The lumping together of the term "creationism" with the definition of "young-earth creationism" is an employment of the straw-man argument by the author to reject all forms of creationism by cherry-picking one that has clearly been disproved and pointing out its absurdity to condemn all of them. "The Genesis Flood," Morris' seminal work on young-earth creationism (as per Mr. Thomas), was written in 1960; evolutionary science has since had its own changes and panned theories. Modern creationism has become more scientifically robust because of an increasingly accepted reading of the Genesis story that the universe and earth were formed over long periods of time.

The second very relevant clarification of terms that the author fails to provide is the distinction between microevolution and macroevolution. He seems to operate on the premise that "evolution" is true and "Even the Vatican supports" it.

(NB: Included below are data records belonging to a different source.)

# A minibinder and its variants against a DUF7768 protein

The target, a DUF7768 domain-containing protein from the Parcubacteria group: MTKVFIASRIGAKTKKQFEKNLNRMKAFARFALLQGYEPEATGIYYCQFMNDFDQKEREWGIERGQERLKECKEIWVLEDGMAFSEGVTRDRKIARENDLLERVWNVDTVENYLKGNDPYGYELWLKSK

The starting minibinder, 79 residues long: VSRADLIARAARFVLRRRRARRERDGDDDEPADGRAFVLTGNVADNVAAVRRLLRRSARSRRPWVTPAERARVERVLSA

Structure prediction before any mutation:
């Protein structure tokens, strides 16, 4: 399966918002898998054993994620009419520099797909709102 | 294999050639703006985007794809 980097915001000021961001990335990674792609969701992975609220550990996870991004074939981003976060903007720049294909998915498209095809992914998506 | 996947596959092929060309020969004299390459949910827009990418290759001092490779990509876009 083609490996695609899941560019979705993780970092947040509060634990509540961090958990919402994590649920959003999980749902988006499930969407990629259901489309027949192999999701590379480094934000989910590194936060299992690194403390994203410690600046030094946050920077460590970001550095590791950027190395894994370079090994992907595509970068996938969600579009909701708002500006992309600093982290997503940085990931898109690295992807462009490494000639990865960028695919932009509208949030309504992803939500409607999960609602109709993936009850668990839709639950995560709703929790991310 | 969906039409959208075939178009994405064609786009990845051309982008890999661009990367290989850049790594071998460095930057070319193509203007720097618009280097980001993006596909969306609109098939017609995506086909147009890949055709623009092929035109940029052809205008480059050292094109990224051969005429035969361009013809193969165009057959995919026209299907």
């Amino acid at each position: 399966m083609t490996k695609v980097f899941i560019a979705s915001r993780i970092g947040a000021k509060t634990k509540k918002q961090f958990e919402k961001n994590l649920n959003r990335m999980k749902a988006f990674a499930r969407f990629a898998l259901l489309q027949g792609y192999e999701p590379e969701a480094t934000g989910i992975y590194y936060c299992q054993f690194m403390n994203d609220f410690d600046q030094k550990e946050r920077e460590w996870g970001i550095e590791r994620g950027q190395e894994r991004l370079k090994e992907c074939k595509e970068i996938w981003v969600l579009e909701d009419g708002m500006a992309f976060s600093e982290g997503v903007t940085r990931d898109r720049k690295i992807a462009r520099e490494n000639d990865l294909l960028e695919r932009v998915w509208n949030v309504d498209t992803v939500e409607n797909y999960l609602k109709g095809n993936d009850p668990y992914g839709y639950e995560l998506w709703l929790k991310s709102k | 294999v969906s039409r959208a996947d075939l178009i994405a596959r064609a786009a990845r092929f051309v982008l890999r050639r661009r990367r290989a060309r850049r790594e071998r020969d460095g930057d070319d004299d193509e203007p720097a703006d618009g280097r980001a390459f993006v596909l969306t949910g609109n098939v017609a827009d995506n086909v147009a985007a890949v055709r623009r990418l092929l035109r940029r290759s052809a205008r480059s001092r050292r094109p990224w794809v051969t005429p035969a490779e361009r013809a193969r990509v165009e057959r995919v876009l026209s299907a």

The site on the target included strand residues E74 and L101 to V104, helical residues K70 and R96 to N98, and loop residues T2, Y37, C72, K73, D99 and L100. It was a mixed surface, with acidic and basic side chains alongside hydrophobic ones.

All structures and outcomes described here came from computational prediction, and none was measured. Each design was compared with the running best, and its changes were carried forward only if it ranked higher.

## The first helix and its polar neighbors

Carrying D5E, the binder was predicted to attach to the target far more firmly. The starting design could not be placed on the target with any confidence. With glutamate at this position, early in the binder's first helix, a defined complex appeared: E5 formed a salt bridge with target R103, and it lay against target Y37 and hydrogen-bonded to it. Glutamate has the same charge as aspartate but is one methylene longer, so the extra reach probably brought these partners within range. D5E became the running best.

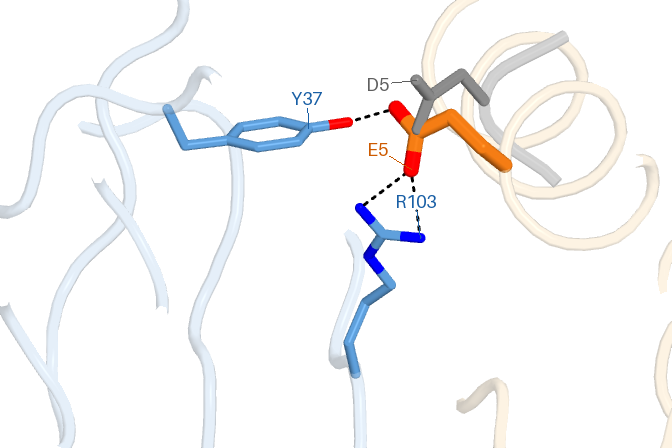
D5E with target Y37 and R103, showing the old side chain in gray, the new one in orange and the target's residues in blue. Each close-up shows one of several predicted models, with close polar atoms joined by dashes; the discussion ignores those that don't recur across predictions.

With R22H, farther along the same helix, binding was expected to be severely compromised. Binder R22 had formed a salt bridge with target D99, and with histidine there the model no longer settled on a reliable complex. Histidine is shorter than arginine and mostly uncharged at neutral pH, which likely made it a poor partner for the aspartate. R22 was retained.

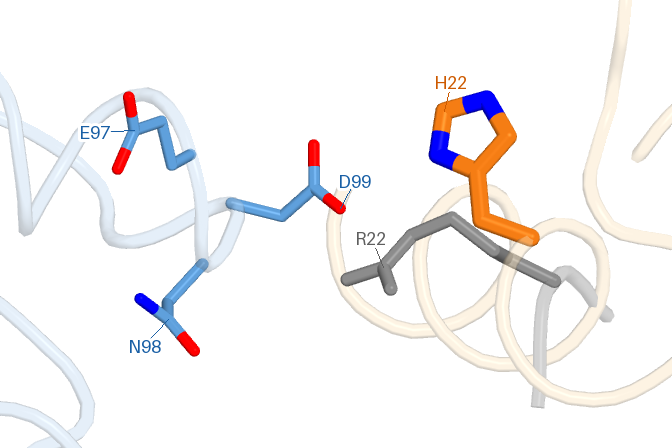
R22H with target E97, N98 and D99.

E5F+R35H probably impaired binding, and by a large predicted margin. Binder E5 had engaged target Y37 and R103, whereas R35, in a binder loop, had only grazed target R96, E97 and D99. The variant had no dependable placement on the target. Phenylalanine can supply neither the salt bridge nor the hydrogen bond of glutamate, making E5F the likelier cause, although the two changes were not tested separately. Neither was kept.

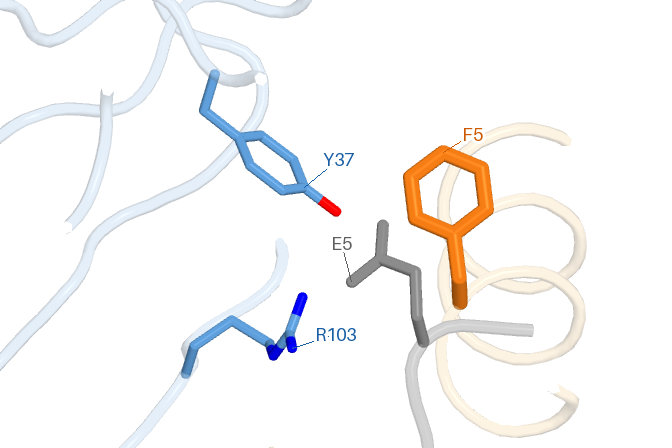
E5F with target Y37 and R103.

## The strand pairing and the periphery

Here, and in many other cases, "evolution" becomes unacceptably vague.

Microevolution refers to the drift of genes and traits within a population, which has been clearly proven and is observed ongoing today; just about every scientist who has seriously studied the matter accepts microevolution as fact (i.e. drug-resistant bacteria).

Macroevolution, on the other hand, is the much more controversial, theologically relevant, and less supported assertion that all life on this planet developed from a common ancestor by the blind process of natural selection. Macroevolution involves drastic genetic change, on the order of changing one species into another (i.e. developing new functions, appendages, body forms, etc.). We believe macroevolution itself is fatally flawed by Darwin's own standards, namely the existence of systems of irreducible complexity and the lack of evidence in the geological record, among other reasons.

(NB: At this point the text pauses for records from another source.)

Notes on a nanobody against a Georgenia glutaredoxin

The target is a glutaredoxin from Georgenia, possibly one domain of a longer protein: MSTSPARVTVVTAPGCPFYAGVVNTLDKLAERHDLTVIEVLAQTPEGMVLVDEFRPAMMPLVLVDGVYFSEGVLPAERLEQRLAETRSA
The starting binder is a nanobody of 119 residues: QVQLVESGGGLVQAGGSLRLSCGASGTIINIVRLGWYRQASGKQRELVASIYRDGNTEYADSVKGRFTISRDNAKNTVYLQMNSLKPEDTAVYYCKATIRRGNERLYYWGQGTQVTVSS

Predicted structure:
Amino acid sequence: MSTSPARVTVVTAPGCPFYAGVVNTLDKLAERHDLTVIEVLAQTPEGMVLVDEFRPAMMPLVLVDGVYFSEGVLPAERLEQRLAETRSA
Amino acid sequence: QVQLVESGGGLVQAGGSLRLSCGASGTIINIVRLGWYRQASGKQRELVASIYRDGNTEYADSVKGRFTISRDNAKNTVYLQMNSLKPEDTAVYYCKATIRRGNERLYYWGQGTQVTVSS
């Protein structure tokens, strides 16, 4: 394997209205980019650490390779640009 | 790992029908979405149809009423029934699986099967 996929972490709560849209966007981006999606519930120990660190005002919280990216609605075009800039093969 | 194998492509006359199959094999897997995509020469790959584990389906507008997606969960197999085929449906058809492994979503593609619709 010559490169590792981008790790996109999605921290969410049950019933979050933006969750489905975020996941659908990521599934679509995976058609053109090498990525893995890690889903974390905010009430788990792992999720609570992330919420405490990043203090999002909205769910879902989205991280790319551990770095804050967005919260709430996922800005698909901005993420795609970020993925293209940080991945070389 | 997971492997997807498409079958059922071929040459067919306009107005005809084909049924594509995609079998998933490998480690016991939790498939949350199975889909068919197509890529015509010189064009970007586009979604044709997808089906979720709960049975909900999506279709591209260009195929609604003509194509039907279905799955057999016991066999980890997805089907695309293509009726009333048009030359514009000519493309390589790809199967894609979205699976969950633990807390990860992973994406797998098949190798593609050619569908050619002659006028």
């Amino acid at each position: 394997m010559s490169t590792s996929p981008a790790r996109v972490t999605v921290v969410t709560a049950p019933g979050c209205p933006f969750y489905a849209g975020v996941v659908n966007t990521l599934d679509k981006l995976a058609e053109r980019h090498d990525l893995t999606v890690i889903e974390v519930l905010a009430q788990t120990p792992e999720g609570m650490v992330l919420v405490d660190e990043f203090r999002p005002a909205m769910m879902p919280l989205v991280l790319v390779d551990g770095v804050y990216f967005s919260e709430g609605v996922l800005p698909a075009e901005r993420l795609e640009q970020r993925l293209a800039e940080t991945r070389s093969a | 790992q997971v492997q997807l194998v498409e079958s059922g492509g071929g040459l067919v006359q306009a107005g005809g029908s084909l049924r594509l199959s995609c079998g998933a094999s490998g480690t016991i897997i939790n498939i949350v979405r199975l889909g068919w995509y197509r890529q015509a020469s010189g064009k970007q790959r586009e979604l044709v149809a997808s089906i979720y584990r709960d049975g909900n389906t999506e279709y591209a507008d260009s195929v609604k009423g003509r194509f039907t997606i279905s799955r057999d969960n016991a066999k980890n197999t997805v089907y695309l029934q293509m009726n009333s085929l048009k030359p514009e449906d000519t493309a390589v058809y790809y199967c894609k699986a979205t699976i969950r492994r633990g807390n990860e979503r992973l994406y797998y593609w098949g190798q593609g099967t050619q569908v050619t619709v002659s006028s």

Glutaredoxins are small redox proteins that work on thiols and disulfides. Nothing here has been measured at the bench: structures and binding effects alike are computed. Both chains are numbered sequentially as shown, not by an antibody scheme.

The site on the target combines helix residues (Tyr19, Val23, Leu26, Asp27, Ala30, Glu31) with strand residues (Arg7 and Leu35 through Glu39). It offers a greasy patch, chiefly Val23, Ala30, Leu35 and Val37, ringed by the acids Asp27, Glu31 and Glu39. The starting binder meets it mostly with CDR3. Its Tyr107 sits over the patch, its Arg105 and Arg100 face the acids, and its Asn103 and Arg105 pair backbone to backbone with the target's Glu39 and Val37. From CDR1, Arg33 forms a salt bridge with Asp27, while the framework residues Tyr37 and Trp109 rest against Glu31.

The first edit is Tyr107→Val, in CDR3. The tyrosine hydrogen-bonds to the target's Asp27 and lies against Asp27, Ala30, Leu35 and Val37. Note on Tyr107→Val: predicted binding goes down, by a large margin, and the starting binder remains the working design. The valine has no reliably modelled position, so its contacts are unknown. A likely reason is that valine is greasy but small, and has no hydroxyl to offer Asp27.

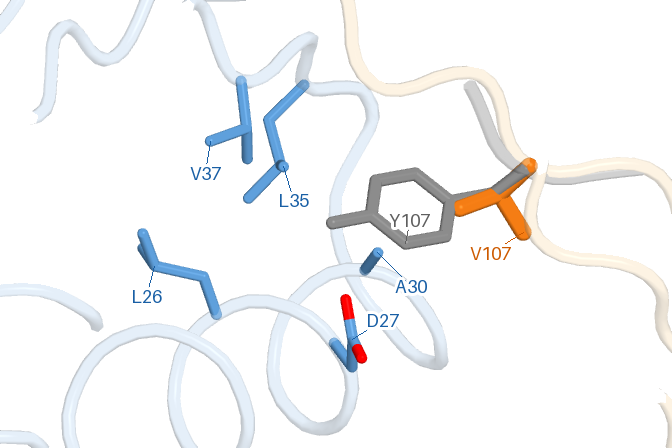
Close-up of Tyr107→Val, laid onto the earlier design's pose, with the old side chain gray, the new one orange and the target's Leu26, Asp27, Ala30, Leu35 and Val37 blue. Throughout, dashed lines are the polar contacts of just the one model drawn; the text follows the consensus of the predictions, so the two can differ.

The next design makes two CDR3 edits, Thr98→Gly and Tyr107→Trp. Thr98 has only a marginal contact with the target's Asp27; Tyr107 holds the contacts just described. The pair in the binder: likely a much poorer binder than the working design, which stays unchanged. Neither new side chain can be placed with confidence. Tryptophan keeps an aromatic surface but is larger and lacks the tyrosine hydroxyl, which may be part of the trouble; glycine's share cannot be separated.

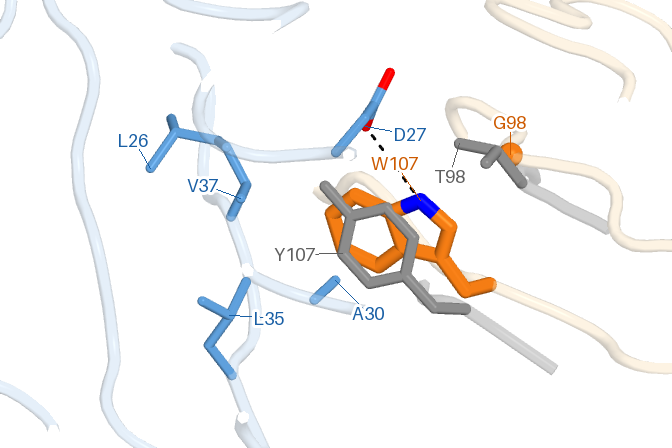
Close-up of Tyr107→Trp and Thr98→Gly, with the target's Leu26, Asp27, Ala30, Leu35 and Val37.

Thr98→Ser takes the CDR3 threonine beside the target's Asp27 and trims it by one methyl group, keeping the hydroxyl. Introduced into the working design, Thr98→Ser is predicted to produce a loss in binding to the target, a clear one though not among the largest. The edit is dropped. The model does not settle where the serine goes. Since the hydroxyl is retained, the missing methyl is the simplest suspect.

Regarding irreducible complexity, Darwin wrote: "If it could be demonstrated that any complex organ existed, which could not possibly have been formed by numerous, successive, slight modifications, my theory would absolutely break down." In other words, irreducibly complex systems cannot be produced by natural selection, and their existence in biological systems would disprove his theory. Unfortunately for Darwin, we have since discovered tremendous examples of irreducible complexity in biochemical processes, organs, etc. (Behe, "Darwin's Black Box").

Regarding the geological evidence for macroevolution, Darwin wrote: "But just in proportion as this process of extermination has acted on an enormous scale, so must the number of intermediate varieties, which have formerly existed, be truly enormous. Why then is not every geological formation and every stratum full of such intermediate links? Geology assuredly does not reveal any such finely graduated organic chain; and this, perhaps, is the most obvious and serious objection which can be urged against the theory. The explanation lies, as I believe, in the extreme imperfection of the geological record."

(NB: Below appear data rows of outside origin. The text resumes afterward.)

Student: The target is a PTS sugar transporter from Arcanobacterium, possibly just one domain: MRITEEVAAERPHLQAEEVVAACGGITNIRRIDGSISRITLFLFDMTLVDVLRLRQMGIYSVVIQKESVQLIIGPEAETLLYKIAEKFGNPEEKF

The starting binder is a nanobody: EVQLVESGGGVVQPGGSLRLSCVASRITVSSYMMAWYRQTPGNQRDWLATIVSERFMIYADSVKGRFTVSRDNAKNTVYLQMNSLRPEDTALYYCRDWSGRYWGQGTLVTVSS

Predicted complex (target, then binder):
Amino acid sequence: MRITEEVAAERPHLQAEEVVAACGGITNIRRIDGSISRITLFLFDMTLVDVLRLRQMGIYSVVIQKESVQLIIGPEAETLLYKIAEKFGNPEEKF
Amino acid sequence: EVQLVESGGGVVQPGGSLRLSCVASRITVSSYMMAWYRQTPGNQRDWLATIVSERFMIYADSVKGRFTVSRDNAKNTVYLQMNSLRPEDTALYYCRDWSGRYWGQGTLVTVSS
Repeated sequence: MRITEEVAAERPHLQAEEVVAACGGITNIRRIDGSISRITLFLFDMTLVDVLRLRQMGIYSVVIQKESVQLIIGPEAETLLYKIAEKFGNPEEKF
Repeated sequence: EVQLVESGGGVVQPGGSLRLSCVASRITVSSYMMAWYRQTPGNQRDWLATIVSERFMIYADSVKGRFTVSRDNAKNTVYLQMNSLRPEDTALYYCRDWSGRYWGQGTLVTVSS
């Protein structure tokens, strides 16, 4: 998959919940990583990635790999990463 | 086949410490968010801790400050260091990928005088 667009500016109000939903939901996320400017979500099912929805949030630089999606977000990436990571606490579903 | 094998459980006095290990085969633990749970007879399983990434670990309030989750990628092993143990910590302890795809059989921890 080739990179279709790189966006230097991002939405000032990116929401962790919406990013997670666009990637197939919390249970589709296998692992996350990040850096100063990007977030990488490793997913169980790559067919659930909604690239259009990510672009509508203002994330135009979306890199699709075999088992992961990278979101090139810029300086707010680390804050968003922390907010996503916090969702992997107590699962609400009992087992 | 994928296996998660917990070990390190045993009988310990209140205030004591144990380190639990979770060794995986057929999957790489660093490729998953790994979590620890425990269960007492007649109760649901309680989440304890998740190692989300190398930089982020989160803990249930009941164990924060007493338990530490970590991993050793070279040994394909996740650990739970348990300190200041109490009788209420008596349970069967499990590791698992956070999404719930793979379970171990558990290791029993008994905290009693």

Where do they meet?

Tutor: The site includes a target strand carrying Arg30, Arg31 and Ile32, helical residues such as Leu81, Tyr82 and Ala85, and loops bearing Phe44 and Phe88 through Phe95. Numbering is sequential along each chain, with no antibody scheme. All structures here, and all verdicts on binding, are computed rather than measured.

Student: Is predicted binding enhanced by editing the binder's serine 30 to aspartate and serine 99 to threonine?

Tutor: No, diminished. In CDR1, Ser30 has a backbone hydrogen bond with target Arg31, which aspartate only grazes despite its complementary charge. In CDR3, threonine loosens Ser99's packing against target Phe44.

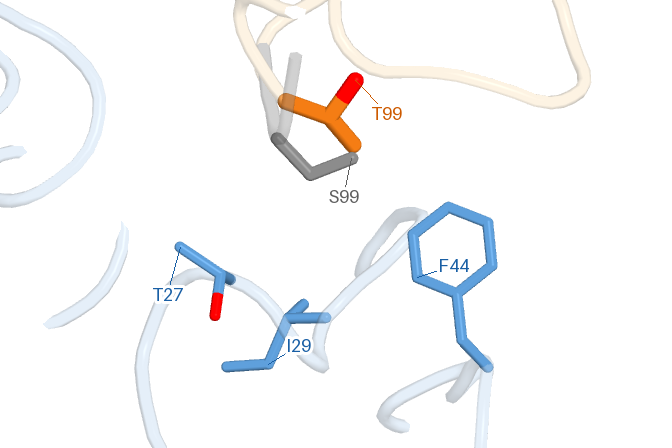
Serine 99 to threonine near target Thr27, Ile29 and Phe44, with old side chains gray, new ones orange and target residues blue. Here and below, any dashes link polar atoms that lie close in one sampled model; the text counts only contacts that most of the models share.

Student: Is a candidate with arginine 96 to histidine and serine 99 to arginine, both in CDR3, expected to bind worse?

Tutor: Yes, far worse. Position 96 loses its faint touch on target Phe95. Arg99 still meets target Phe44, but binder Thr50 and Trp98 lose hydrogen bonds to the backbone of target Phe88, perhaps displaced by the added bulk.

Darwin was saying that in his time, the geological record didn't support his theory, but he expected that to change as we learned and discovered more. Unfortunately for Darwin, the geological record has been developed to a much greater degree in the past 150 years, and the lack of "intermediate links" is so great that Darwinists such as Stephen Jay Gould have resorted to proposing theories like punctuated equilibrium.

Punctuated equilibrium posits that, for unknown reasons, evolution works very slowly for longs periods of time, followed by great change in relatively short periods of time. This does not really conform to Darwin's theory, which in his own words, "can never take a great and sudden leap, but must advance by short and sure, though slow steps." It is modern evolution's attempt to explain away a fossil record that doesn't support their theory of life's development.

We hope that this article was able to clarify some of the misconceptions perpetuated in "Considering creationism offers interesting insight." The author's use of the straw-man argument to attack creationism and his blind acceptance of evolution (presumably both macro and micro) necessitated a response for the sake of clarity.